Problem statement:
In how many lines of the records does "beside" appear? Answer with one number.

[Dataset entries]
-=-=-

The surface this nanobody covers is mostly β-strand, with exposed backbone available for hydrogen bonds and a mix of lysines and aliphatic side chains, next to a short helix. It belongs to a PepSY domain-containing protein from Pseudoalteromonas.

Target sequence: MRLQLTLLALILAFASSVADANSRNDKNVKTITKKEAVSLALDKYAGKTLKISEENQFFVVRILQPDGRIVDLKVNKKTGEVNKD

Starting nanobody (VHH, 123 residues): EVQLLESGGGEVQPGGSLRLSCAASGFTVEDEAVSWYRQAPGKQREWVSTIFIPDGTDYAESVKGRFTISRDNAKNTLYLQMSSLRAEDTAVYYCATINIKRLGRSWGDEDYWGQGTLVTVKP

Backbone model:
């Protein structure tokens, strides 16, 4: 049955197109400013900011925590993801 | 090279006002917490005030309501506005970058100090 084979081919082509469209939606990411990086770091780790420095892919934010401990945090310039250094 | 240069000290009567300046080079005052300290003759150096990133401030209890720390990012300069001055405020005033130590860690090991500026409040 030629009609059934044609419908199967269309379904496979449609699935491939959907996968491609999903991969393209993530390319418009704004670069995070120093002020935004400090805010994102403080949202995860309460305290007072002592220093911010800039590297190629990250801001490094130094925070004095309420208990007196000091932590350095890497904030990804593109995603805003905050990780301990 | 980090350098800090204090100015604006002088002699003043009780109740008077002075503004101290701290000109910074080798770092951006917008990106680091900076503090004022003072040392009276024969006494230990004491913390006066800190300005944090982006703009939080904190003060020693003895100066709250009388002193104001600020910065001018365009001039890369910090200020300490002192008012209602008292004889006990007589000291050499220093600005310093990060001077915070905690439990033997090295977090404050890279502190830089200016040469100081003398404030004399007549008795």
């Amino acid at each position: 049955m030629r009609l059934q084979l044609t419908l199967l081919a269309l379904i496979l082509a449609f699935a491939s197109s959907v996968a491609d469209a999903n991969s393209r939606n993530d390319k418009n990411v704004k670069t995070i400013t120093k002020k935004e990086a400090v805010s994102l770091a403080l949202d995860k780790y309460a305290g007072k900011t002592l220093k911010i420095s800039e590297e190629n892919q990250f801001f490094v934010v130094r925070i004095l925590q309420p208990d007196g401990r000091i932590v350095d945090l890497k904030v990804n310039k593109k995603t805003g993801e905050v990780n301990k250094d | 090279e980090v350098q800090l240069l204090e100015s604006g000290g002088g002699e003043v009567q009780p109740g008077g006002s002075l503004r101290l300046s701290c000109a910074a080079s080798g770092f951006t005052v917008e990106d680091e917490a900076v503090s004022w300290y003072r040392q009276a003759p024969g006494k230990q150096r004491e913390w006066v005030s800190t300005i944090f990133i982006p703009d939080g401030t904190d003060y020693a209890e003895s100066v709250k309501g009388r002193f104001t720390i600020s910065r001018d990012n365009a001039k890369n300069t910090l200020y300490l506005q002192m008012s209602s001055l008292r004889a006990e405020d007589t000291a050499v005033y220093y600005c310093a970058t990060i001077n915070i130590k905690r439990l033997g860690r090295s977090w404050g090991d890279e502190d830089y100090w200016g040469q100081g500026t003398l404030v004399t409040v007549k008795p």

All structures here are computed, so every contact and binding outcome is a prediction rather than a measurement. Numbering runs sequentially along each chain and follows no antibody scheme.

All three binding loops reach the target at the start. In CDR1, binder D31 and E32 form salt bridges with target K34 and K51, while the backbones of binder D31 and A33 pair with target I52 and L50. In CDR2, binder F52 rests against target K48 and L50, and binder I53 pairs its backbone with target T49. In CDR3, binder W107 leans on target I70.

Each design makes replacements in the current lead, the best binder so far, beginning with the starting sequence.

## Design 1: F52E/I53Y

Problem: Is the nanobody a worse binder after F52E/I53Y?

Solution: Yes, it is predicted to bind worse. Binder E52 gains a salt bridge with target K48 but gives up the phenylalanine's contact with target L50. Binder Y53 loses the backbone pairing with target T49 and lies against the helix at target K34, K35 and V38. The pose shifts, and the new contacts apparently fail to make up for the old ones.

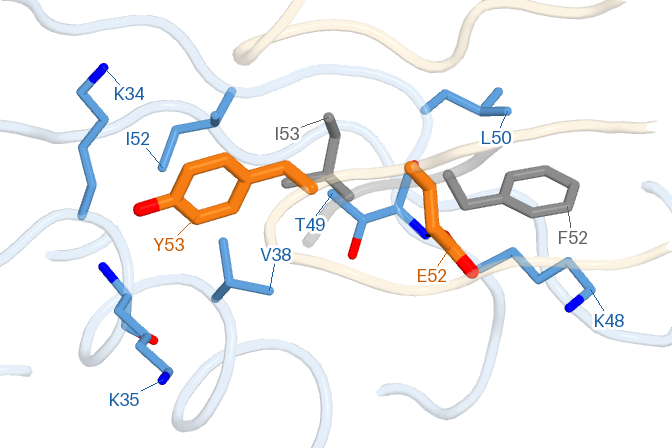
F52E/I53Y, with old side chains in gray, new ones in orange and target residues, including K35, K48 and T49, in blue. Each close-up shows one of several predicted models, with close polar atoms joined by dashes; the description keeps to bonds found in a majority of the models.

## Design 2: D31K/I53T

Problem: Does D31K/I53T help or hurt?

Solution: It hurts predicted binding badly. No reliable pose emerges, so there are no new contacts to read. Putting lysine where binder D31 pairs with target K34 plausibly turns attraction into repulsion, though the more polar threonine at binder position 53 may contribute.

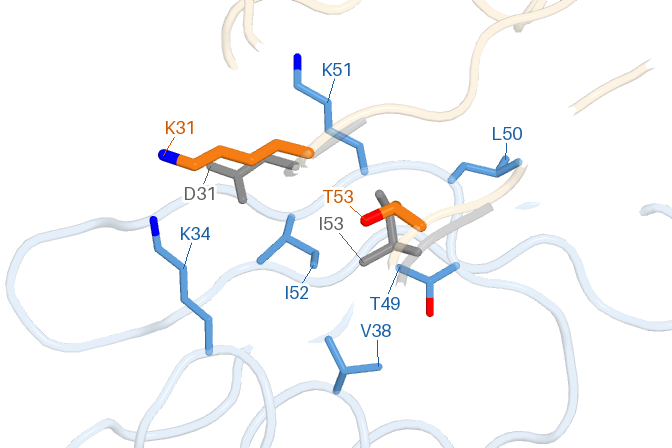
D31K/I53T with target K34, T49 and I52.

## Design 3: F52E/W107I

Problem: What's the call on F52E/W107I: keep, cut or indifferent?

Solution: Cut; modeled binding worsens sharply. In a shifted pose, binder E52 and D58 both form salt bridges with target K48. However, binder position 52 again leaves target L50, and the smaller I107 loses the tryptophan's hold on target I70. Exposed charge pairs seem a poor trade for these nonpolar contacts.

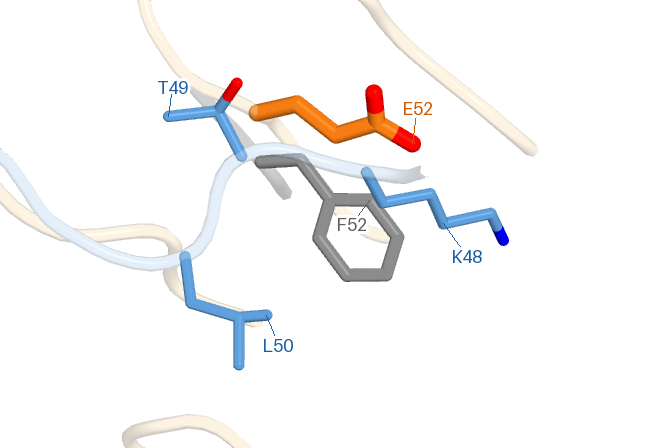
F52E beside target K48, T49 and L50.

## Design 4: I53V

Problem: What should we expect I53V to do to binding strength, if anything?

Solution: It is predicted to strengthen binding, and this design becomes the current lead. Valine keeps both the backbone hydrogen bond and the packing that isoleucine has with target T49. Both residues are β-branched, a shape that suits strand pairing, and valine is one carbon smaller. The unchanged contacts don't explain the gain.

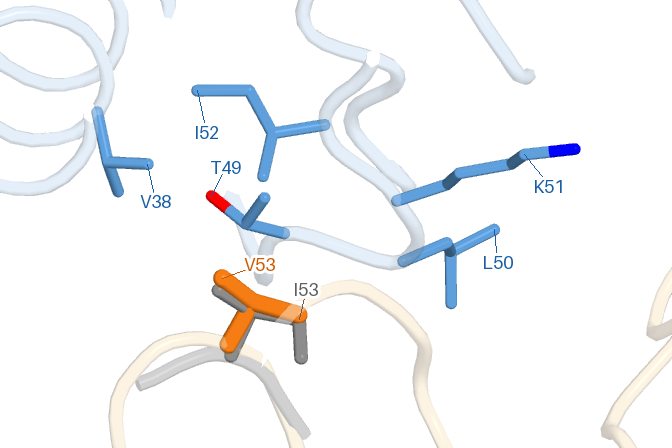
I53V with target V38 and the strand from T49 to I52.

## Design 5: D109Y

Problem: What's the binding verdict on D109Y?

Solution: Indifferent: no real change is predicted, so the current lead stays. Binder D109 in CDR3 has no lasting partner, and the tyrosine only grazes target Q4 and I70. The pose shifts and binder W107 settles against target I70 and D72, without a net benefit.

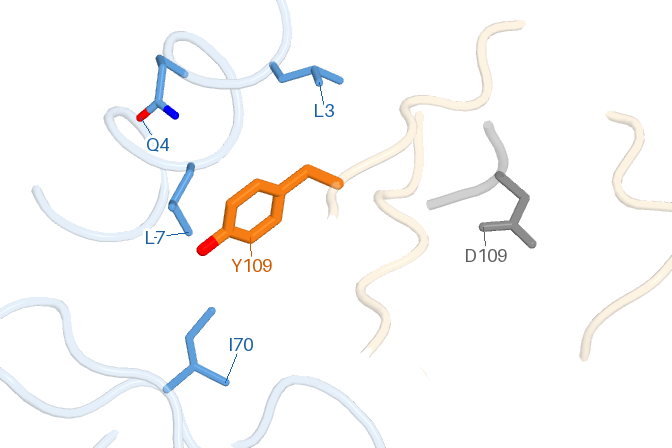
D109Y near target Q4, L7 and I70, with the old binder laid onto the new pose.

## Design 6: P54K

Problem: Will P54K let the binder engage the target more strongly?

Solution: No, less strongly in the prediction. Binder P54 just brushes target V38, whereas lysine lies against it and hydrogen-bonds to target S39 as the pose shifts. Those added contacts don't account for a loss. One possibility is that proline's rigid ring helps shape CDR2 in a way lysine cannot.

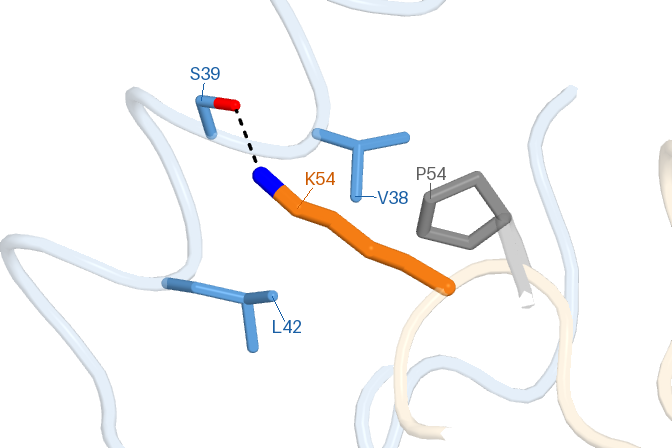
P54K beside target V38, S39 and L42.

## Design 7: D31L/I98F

-=-=-

Result of the exercise:
2